GD: Clinton’s involvement?

RTC: His brother is hophead and Bill does like under the counter money. So does his wife. It’s a wink and a nod type of thing.

GD: Money corrupts and big money corrupts big people.

GD: Yes, anyone is for sale.

GD: I recall the story of the man in the bar who saw a beautiful woman come in. She sat next to him and he asked her if she would spend the night with him for a thousand dollars. She said she certainly would. Then he asked her if she would drop the price to fifty dollars. When she said, in some anger, ‘what do you think I am? He replied, ‘we already know that. I’m just trying to establish the price.’

RTC:(Laughter)  I haven’t heard that one but it does fit. And don’t be fooled by Clinton. He is a large man, very smooth, a great talker and very jovial. Have you offed in a second and think nothing about it. Well, he’s done his duty and will retire, a rich man.. And he will write a book and the New York Times will rave about it.

GD: Yes, they praised Posner’s totally idiotic book on the Kennedy killing.

RTC: Oh that piece of shit. I mean both the book and the author. What an odious ass kisser that one is. Bought and paid for. And so is the Times. They print just what we tell them to print, where our operations are concerned, and kill whatever we tell them to. I have had to deal with them in the past. We toss them a few nice bones from time to time but they do as they are told, believe me.

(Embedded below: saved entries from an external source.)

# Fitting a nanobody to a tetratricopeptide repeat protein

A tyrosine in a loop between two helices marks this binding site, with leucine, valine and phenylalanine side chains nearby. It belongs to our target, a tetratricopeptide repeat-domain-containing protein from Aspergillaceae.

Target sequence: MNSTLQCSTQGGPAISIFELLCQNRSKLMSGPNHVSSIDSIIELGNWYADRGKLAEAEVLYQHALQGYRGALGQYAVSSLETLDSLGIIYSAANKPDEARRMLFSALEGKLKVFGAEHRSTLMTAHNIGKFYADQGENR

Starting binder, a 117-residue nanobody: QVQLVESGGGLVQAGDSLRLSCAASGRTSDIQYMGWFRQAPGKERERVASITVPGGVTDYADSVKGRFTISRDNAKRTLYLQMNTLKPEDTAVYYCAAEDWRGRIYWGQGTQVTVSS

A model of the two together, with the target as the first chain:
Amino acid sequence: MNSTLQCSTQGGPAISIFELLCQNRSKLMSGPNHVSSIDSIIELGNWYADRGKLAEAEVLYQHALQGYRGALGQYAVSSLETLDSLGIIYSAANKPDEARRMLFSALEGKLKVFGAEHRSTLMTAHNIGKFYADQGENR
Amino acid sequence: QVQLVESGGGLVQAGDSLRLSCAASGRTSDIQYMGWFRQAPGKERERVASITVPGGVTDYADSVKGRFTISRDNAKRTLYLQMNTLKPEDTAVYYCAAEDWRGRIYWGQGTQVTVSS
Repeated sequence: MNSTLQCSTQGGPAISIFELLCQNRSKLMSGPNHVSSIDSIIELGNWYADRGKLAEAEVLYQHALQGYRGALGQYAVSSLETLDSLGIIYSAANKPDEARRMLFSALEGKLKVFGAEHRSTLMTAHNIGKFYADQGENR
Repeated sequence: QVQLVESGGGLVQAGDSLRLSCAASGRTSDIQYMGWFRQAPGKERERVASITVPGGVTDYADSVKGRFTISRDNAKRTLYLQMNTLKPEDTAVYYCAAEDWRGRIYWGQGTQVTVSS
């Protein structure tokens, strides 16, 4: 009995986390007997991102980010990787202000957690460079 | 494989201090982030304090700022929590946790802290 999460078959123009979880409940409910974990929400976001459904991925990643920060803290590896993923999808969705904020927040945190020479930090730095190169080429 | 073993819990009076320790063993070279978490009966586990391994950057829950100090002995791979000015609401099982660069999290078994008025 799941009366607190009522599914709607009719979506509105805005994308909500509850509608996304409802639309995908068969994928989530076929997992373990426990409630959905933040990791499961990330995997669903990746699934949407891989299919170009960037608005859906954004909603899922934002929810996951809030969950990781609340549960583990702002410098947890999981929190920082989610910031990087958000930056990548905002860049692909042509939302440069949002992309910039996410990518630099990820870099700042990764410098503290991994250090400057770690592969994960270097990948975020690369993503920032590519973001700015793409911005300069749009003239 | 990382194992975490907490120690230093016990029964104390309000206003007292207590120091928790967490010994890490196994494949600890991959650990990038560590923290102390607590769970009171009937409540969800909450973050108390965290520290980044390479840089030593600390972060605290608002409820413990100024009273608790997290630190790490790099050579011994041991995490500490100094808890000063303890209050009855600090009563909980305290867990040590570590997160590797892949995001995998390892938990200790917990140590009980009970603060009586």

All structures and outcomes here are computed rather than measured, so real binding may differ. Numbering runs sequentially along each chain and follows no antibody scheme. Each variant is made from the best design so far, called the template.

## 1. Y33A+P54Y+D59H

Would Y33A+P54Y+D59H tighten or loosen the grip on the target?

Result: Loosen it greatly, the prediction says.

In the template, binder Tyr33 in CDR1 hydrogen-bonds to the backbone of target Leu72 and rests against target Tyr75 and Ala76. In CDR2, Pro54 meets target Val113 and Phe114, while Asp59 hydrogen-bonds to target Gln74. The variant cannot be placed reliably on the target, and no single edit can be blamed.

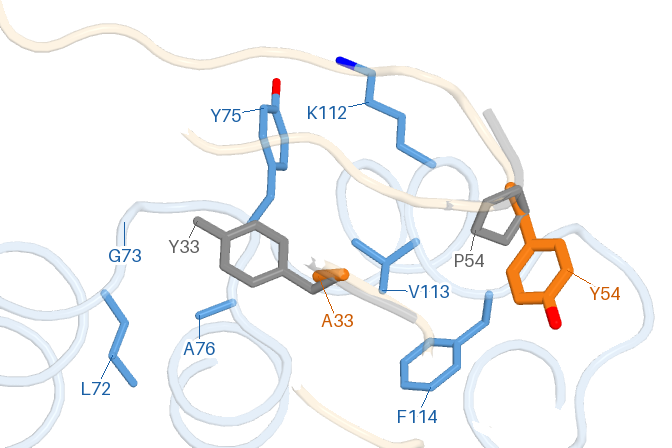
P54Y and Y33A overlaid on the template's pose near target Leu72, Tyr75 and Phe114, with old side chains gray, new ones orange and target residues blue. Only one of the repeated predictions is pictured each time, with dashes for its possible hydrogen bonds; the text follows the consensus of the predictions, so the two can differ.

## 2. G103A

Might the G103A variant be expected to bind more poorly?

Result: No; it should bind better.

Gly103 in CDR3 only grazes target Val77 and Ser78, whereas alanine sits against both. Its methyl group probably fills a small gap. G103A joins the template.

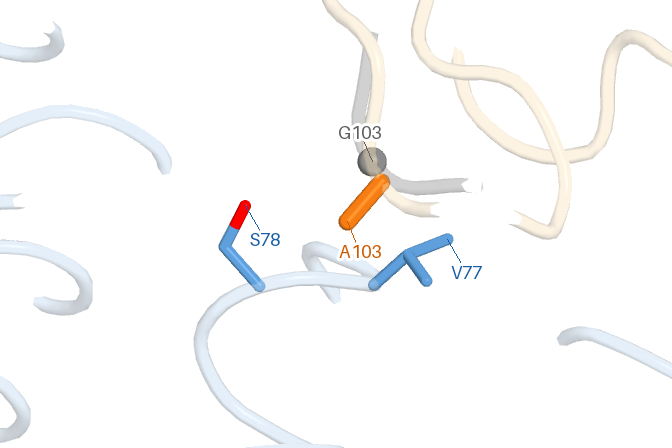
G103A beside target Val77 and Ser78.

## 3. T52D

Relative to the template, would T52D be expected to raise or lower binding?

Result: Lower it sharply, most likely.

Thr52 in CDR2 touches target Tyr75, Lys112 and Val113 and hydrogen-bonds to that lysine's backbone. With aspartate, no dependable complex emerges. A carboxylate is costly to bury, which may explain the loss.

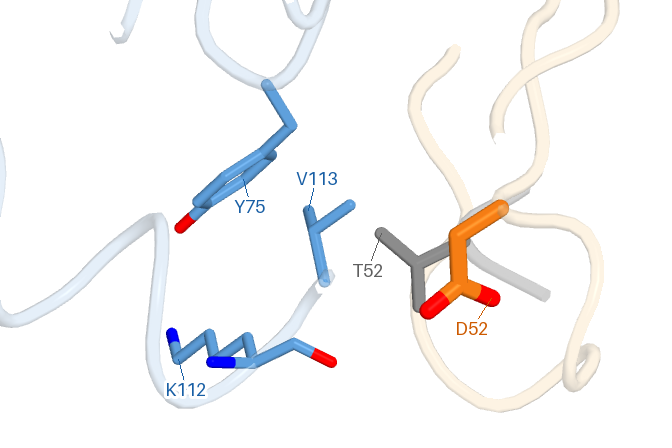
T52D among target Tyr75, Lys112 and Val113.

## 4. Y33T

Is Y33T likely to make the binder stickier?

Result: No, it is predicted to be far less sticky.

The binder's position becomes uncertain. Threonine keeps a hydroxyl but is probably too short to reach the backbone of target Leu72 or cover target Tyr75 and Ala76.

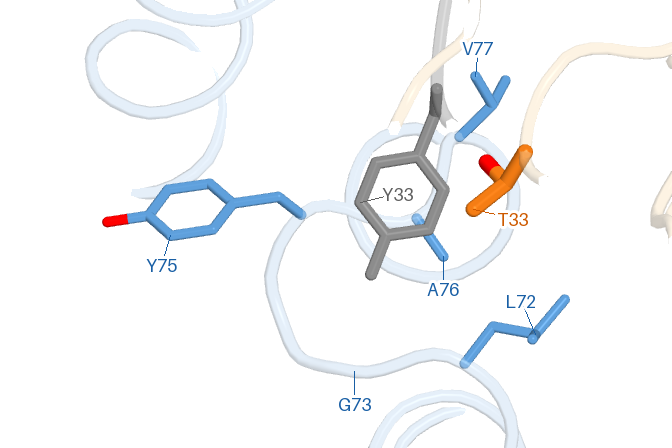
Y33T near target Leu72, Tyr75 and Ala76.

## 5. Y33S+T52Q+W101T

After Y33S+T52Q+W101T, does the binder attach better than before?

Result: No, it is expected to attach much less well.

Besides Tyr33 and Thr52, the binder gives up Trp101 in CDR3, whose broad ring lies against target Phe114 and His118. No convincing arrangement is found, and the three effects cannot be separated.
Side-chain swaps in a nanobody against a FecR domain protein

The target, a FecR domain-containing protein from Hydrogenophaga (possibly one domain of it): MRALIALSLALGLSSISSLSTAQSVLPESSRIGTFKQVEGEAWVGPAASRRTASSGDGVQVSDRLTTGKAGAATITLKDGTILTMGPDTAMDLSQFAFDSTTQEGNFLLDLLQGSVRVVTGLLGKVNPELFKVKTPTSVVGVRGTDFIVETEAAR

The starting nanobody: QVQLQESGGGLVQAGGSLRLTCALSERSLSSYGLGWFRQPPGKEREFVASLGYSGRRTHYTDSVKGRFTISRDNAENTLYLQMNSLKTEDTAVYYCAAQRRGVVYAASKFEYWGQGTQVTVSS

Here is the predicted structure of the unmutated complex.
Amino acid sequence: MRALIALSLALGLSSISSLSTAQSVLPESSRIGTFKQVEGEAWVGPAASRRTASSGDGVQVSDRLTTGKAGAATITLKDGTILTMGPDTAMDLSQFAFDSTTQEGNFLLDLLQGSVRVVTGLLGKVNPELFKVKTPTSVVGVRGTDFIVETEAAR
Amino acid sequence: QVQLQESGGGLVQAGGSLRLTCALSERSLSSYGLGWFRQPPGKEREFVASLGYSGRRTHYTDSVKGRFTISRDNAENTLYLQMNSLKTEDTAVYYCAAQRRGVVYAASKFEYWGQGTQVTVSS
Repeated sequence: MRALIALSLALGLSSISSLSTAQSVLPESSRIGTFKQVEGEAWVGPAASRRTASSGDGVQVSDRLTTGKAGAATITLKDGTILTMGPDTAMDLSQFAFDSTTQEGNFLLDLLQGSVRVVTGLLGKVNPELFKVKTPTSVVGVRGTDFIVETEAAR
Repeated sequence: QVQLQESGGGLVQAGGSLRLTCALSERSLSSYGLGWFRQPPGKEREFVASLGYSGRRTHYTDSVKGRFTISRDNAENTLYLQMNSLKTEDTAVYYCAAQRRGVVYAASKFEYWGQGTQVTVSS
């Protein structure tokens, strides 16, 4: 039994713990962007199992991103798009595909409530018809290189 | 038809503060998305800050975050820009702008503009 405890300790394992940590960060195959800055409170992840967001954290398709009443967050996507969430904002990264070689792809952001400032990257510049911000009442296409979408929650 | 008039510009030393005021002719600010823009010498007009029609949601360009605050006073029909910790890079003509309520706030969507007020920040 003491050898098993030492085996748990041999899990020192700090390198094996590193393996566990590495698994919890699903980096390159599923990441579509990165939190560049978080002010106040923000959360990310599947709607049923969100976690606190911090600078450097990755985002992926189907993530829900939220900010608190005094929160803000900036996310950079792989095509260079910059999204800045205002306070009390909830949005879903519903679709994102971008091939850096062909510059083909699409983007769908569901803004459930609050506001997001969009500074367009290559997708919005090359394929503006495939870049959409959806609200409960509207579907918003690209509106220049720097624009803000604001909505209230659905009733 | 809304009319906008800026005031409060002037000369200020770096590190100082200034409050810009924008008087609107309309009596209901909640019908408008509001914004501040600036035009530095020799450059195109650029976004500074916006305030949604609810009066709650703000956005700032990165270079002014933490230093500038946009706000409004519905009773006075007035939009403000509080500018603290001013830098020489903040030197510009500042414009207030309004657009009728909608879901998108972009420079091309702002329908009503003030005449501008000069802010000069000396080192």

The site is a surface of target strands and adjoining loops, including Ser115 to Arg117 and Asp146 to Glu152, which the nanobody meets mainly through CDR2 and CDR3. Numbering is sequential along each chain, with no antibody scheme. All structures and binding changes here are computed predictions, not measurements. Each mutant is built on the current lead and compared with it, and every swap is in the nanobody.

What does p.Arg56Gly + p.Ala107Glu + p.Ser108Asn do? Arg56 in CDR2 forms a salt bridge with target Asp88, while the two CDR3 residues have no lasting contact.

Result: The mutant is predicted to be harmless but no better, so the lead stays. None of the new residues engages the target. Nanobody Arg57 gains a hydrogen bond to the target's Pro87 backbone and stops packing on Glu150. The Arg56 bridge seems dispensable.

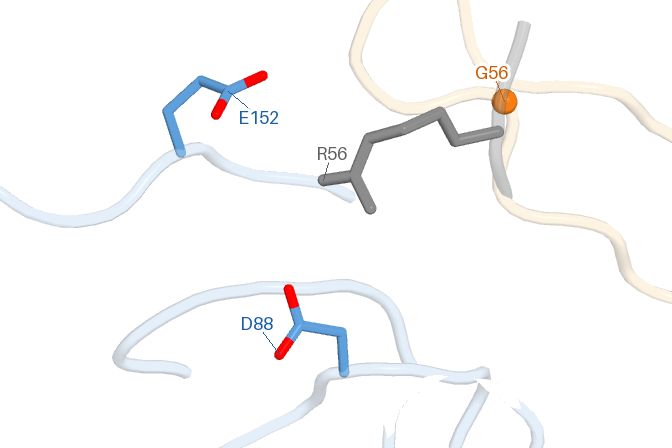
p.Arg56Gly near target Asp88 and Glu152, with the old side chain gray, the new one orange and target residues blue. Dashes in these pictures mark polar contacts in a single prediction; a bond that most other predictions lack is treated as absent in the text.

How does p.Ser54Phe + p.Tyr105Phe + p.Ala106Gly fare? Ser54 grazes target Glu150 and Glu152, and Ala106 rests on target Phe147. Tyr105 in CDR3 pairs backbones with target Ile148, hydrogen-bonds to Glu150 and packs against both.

GD: So much for freedom of the press.

RTC: (Laughter) What a joker you are, Gregory. The Jews own all the major papers in this country, and we work with them. They won’t print a negative word about Israel and on the domestic scene, they do as we ask them. In point of fact, the Jews here think they are going to own everything but in fact, they are here on sufferance. They’ve been kicked out of every country they have lived in throughout history. Mostly a bunch of swindlers, con men and the like. On sufferance. If things get bad here, the men in power, and they are not Jews, will use them as scapegoats and force them out. We don’t  need concentration camps here as long as El Al can take them back to their Mediterranean paradise. Personally, the sooner the better before they ruin the stock market with their backdoor scheming and we have another depression.

GD: They had little to do with the ’29 one, however.

RTC: Just you wait, Gregory, they’ll do it again, mark my words. Yes, Hitler was right about them. Parasites. Never create anything and attach themselves to the system like leeches.

GD: As far as Clinton is concerned, he doesn’t have to worry about the Jews because of his wife but the born again morons hate him. Old Ken Staar is from Chicago and is as crazy as they come. As a matter of fact, all of these raging twits should be shoved into the El Al baggage compartments and shipped off with the Jews. By the way, did you know that the precious wailing wall in Jerusalem is not the foundation of Soloman’s temple but was built by the Arabs about 600 AD? How ironic it is to see devout Jews licking the stones that some Arab mason pissed on hundreds of years before. And there enough pieces of the true cross floating around to build a six room house.

RTC: The relic business was booming once.

GD: Well, now they sell other things, don’t they? I rarely read the main stream press because I don’t trust Israel and the press knocks themselves out to kiss their ass. I predict that if the US doesn’t disengage over there, the frustrated Arabs will start attacking us next. Washington said it best: No entangling alliances. Of course no one will follow such a course but the time will come when they wish they had.

RTC: I’m afraid so. This is beginning to sound like a Nazi party meeting but the truth will out, won’t it?
GD: Not in the New York Times, it won’t.

RTC: Isn’t the truth what people want to believe?
GD: Or are told to believe. If you lie to people long enough, they will either come to believe the lies or will recognize them for what they are and turn on the liars. I predict both of these concepts because one always follows the other.